* RECORDS PROVIDED:
-.-.-

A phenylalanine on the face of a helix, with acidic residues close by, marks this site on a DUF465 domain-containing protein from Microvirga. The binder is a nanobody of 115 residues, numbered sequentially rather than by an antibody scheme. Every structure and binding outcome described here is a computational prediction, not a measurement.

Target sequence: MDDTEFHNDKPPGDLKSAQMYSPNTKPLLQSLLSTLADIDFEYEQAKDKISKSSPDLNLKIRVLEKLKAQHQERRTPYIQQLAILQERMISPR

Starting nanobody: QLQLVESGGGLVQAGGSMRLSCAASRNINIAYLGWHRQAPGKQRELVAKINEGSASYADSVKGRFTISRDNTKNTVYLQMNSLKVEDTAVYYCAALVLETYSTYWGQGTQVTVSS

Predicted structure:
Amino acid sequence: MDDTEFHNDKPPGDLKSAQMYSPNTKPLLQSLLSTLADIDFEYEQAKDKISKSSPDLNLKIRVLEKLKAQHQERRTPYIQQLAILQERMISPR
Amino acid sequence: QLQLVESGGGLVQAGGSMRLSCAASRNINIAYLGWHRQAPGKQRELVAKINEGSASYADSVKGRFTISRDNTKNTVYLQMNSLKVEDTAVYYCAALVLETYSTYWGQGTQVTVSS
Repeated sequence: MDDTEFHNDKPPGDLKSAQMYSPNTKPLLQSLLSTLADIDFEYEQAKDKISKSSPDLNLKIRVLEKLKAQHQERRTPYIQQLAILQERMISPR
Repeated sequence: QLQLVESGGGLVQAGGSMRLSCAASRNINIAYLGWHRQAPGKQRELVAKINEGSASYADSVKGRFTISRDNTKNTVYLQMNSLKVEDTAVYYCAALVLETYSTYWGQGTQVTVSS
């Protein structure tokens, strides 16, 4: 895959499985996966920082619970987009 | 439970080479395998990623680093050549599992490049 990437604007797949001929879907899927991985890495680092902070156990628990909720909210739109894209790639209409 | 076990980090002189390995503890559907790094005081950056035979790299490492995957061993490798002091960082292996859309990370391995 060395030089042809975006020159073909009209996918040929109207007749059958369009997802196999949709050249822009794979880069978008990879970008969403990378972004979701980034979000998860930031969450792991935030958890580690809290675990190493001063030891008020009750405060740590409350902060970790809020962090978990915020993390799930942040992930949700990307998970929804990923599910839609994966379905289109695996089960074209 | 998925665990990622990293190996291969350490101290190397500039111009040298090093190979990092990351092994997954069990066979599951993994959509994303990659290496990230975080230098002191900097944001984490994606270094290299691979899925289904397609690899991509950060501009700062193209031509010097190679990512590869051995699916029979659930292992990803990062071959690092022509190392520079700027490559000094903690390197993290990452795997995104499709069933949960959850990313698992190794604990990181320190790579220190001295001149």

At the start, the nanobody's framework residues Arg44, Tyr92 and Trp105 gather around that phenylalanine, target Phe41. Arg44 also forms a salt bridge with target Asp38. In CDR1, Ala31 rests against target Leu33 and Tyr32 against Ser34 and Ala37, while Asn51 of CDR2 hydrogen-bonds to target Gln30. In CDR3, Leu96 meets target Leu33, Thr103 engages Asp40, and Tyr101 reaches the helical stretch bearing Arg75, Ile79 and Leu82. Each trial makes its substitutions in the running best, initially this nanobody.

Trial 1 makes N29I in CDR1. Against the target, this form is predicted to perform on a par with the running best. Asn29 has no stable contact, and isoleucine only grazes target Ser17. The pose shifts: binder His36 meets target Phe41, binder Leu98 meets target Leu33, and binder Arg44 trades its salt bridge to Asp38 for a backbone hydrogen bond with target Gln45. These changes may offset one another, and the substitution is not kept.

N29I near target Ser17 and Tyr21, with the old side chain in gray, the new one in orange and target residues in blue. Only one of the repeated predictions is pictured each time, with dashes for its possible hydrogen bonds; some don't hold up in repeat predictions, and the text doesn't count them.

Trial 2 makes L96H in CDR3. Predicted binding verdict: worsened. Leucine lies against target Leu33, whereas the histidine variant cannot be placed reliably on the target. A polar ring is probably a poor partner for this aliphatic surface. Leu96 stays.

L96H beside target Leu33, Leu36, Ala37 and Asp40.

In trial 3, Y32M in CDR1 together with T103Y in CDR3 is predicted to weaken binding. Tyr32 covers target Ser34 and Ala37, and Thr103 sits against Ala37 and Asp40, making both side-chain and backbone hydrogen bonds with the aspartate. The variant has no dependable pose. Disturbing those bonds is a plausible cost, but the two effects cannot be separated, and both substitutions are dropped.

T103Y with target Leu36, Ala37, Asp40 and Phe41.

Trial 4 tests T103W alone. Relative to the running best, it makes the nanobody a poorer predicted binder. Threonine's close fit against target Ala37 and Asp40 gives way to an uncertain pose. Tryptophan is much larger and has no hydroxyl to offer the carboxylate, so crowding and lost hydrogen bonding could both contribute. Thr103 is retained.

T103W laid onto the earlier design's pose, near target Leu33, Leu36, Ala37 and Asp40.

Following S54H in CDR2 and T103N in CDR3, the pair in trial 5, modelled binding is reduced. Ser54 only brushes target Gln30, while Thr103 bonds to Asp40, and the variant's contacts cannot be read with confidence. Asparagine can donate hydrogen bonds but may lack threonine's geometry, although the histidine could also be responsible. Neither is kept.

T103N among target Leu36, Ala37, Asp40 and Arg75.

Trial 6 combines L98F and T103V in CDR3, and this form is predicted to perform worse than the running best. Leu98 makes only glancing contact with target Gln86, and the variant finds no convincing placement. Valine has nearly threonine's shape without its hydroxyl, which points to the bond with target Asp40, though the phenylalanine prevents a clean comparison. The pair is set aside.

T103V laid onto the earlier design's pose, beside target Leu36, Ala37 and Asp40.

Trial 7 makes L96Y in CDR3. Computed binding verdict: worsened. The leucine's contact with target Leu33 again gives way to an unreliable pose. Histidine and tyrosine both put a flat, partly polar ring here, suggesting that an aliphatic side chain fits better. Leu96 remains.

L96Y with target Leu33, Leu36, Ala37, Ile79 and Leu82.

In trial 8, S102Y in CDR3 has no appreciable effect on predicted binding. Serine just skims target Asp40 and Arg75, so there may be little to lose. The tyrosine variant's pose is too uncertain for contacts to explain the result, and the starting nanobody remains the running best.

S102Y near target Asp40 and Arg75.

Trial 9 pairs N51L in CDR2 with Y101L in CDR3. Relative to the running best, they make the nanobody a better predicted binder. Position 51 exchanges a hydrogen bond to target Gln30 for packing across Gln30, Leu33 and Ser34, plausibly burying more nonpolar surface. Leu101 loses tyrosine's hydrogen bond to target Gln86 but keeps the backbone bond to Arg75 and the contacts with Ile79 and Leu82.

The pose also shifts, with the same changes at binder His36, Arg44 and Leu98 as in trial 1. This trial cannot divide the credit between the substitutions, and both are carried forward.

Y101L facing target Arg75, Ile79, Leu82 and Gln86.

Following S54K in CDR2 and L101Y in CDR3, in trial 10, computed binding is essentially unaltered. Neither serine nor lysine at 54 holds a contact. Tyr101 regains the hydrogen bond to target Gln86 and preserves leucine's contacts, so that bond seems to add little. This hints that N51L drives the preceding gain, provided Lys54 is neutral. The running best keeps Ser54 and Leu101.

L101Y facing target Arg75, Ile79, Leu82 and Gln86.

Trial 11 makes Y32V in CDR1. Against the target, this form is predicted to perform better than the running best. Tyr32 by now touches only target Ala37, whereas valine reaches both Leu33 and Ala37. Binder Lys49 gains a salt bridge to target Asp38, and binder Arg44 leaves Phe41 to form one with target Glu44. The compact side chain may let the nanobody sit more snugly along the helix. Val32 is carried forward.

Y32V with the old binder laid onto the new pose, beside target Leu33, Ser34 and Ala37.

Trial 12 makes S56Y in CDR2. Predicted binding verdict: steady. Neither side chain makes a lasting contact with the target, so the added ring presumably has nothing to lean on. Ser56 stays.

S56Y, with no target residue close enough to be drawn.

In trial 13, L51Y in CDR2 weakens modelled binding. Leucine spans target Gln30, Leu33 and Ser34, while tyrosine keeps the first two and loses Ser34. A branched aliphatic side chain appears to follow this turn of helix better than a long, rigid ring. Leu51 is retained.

-.-.-

Which lines above contain the word "laid"? Copy each one.

T103W laid onto the earlier design's pose, near target Leu33, Leu36, Ala37 and Asp40.
T103V laid onto the earlier design's pose, beside target Leu36, Ala37 and Asp40.
Y32V with the old binder laid onto the new pose, beside target Leu33, Ser34 and Ala37.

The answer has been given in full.